**Material for this task**
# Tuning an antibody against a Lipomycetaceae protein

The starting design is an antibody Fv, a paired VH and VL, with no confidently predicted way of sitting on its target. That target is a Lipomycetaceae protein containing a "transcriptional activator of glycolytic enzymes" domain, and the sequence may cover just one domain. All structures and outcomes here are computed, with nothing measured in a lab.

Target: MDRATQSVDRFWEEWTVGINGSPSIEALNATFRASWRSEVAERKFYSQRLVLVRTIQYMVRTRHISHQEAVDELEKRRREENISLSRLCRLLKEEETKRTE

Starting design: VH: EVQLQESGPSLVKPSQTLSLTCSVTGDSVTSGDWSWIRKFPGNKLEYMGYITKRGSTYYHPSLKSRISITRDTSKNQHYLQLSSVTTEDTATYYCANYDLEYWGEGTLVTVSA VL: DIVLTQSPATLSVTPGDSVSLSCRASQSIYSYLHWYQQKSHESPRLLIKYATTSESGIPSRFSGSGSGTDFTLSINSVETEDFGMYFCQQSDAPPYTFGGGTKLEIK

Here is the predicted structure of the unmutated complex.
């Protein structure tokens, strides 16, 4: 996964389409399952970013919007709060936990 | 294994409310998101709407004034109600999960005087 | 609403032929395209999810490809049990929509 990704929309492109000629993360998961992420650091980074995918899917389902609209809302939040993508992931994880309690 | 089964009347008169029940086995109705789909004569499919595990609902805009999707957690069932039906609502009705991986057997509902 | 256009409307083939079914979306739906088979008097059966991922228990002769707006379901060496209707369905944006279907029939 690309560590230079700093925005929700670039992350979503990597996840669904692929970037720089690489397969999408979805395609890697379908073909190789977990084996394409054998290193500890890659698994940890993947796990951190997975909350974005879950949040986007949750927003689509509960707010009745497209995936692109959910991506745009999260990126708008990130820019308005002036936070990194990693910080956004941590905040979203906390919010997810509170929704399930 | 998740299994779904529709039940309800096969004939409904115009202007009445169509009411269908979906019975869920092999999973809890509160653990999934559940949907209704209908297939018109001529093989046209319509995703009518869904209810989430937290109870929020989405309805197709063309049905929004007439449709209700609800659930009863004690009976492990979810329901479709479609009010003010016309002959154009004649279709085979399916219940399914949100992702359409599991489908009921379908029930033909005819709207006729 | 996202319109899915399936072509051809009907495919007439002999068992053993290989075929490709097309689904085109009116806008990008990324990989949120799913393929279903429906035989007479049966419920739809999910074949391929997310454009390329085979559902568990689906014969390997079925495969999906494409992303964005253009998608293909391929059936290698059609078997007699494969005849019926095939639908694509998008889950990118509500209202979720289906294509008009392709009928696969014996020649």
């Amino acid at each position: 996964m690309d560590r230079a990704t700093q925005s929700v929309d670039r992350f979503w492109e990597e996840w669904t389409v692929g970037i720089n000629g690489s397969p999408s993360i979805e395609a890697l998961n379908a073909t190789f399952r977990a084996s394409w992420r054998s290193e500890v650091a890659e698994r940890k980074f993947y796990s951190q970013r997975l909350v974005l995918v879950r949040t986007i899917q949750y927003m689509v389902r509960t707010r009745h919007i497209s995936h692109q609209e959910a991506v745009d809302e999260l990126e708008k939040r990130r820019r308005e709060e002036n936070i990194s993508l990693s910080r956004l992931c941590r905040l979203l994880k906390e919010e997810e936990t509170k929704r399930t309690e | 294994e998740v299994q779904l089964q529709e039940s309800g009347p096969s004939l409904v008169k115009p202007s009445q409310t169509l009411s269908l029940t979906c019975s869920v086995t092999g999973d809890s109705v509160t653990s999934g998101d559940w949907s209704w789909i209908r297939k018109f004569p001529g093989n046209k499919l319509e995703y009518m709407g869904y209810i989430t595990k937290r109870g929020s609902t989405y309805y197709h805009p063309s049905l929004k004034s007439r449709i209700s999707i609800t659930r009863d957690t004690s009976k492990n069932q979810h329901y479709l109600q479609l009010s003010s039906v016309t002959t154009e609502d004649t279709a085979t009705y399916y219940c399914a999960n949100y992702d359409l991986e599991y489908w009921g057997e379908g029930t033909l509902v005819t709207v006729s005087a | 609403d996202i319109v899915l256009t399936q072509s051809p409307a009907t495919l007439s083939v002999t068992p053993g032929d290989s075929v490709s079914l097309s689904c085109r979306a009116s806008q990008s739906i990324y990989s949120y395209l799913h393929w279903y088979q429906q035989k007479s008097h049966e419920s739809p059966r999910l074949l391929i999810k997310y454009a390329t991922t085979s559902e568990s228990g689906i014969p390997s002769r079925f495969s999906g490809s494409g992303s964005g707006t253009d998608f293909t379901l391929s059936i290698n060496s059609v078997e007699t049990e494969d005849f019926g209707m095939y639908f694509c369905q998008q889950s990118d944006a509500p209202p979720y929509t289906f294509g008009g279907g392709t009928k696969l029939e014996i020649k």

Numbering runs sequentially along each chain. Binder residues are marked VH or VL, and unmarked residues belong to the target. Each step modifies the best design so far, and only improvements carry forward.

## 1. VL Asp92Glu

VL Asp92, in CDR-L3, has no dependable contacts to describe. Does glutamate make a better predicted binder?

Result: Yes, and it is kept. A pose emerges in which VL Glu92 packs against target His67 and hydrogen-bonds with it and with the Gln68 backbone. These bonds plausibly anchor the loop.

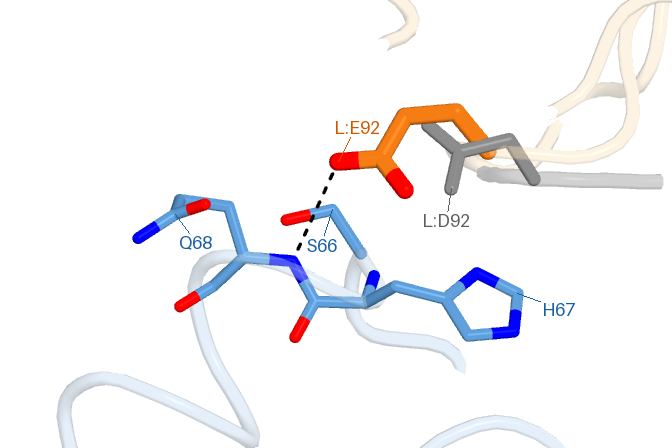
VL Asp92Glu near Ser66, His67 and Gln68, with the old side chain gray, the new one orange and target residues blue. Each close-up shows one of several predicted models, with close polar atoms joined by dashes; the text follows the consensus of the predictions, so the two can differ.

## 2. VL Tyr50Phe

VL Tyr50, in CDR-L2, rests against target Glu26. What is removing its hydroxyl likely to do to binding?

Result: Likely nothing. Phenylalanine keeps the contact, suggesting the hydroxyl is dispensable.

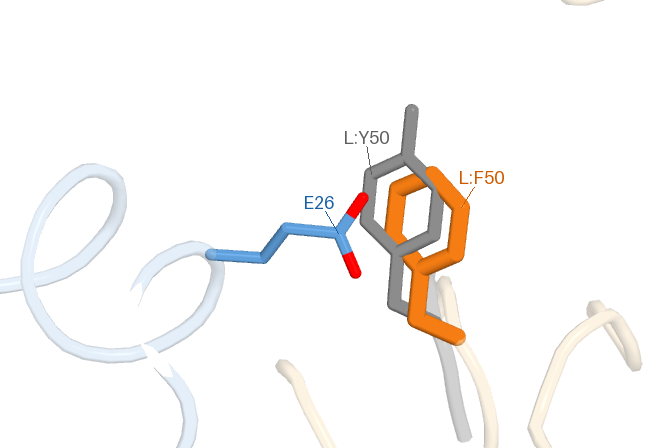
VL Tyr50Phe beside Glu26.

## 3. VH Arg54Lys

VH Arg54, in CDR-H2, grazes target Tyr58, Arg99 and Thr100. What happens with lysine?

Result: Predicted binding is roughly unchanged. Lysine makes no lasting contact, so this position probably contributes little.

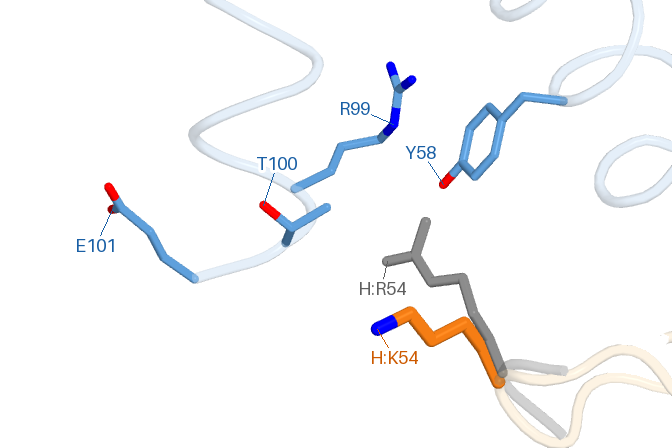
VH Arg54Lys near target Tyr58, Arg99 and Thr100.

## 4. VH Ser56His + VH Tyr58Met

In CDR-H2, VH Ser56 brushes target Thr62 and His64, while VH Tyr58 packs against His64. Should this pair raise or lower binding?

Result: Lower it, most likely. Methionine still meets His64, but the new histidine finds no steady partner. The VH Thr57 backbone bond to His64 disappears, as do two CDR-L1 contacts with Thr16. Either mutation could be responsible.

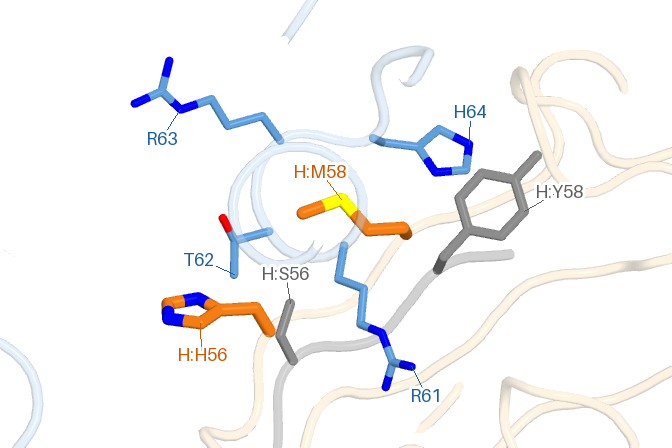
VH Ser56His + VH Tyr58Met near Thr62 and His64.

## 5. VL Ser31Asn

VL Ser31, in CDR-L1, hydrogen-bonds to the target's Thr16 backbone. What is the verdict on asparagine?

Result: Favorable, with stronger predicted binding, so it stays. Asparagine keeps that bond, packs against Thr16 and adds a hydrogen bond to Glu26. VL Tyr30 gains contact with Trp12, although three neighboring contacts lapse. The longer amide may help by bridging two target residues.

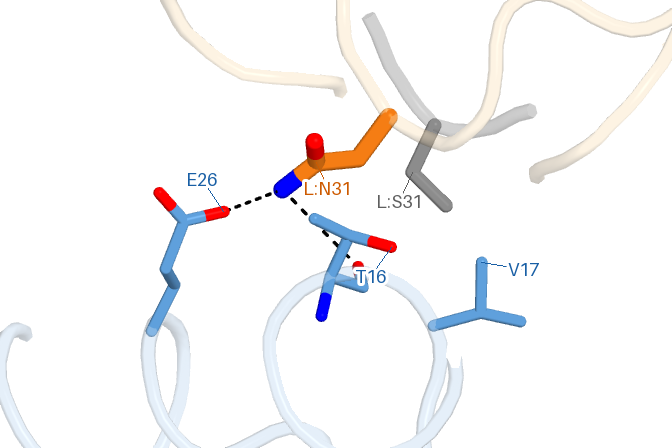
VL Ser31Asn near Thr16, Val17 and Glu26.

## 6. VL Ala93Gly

==

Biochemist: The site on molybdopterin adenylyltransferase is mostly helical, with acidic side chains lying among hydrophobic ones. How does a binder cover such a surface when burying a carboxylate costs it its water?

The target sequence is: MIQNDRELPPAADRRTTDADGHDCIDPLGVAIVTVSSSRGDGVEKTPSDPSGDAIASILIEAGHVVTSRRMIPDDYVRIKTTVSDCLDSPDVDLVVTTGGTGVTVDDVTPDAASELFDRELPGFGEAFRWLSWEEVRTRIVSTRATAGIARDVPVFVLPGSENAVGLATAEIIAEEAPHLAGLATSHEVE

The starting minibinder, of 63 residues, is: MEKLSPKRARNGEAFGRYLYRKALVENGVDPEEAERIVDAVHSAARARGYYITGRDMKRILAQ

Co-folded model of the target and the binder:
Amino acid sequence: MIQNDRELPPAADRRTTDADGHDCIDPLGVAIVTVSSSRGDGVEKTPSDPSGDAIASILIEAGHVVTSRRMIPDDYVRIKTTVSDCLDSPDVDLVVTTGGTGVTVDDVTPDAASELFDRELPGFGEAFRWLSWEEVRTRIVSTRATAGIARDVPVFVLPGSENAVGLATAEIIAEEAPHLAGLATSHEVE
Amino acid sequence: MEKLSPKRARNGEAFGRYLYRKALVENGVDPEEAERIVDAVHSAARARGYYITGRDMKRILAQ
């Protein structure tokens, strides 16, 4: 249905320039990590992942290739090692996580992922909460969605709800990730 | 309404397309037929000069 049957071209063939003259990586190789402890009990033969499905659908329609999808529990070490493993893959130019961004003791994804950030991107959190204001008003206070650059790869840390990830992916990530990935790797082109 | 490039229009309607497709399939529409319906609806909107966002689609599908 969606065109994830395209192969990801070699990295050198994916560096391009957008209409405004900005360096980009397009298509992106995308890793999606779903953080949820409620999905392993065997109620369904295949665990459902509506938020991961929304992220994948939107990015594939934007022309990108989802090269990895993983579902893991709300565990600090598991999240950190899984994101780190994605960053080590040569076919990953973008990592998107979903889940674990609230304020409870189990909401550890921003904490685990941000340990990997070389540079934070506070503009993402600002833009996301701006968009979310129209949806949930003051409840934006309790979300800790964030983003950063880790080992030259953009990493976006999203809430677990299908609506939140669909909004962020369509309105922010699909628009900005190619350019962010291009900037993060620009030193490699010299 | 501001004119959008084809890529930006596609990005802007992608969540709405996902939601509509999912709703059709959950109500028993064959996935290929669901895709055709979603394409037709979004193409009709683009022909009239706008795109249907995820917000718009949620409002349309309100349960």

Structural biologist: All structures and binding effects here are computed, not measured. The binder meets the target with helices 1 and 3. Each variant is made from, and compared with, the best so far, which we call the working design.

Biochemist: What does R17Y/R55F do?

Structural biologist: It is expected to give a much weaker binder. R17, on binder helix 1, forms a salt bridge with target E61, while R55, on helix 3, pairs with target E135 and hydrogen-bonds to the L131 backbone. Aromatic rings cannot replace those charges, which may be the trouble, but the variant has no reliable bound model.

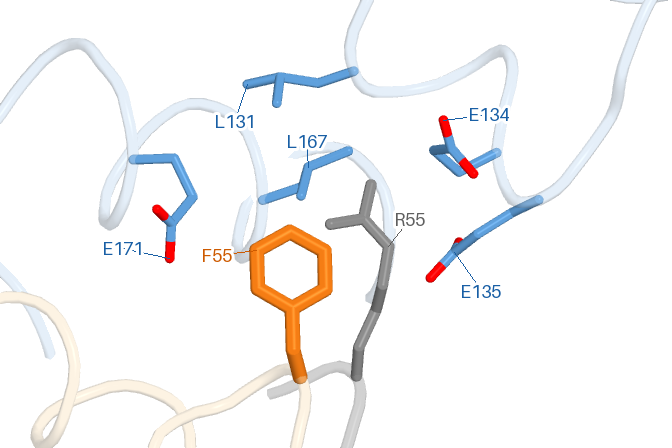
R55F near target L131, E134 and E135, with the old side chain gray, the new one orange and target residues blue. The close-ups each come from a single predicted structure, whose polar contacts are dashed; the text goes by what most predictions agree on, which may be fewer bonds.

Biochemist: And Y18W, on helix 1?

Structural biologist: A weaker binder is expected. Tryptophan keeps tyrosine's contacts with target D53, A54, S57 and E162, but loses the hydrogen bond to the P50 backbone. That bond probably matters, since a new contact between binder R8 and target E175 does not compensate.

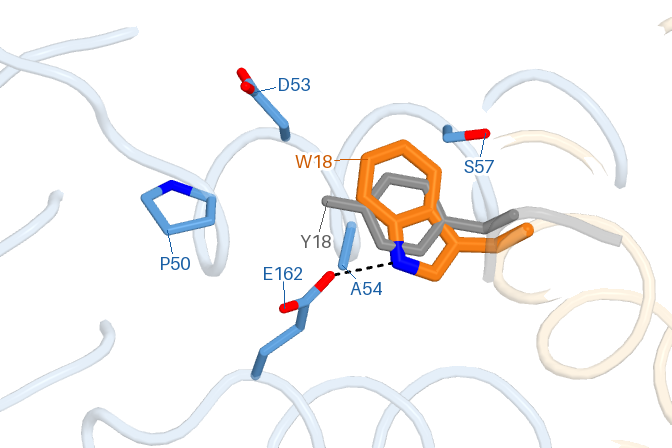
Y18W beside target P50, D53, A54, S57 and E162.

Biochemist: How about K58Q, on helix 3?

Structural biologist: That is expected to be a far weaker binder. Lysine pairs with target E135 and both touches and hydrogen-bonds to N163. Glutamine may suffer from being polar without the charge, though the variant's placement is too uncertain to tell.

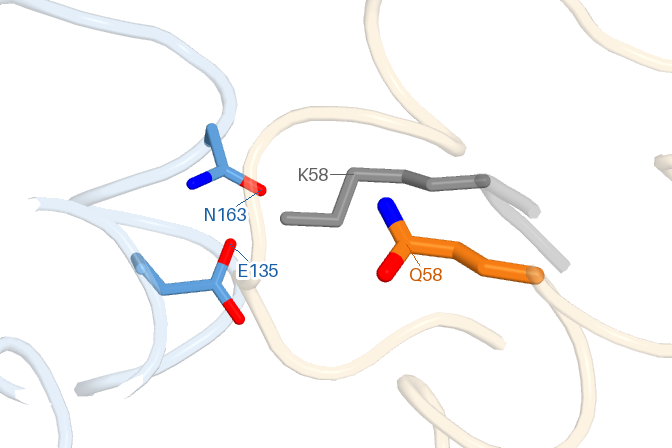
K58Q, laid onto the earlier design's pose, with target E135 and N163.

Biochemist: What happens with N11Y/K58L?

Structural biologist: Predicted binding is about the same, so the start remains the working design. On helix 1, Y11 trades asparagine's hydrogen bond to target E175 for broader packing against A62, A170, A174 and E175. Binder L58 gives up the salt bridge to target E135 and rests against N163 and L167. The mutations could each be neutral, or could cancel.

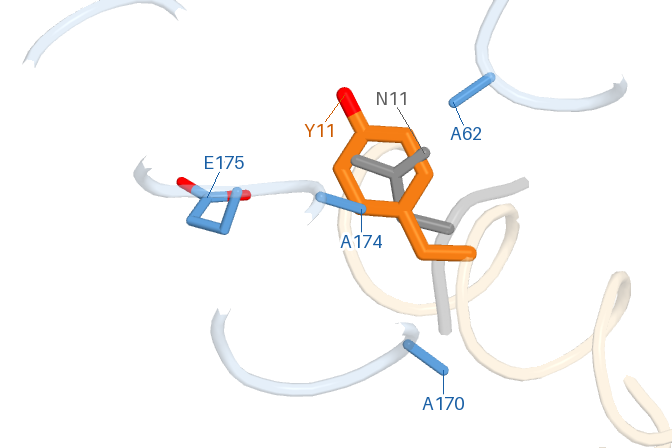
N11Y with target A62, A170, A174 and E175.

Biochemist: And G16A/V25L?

**Task brief**
Repeat word for word the lines above that run from the line containing "VL Asp92, in" through the line containing "Result: Yes, and", both ends included, and nothing else.

**Answer box**
VL Asp92, in CDR-L3, has no dependable contacts to describe. Does glutamate make a better predicted binder?

Result: Yes, and it is kept. A pose emerges in which VL Glu92 packs against target His67 and hydrogen-bonds with it and with the Gln68 backbone. These bonds plausibly anchor the loop.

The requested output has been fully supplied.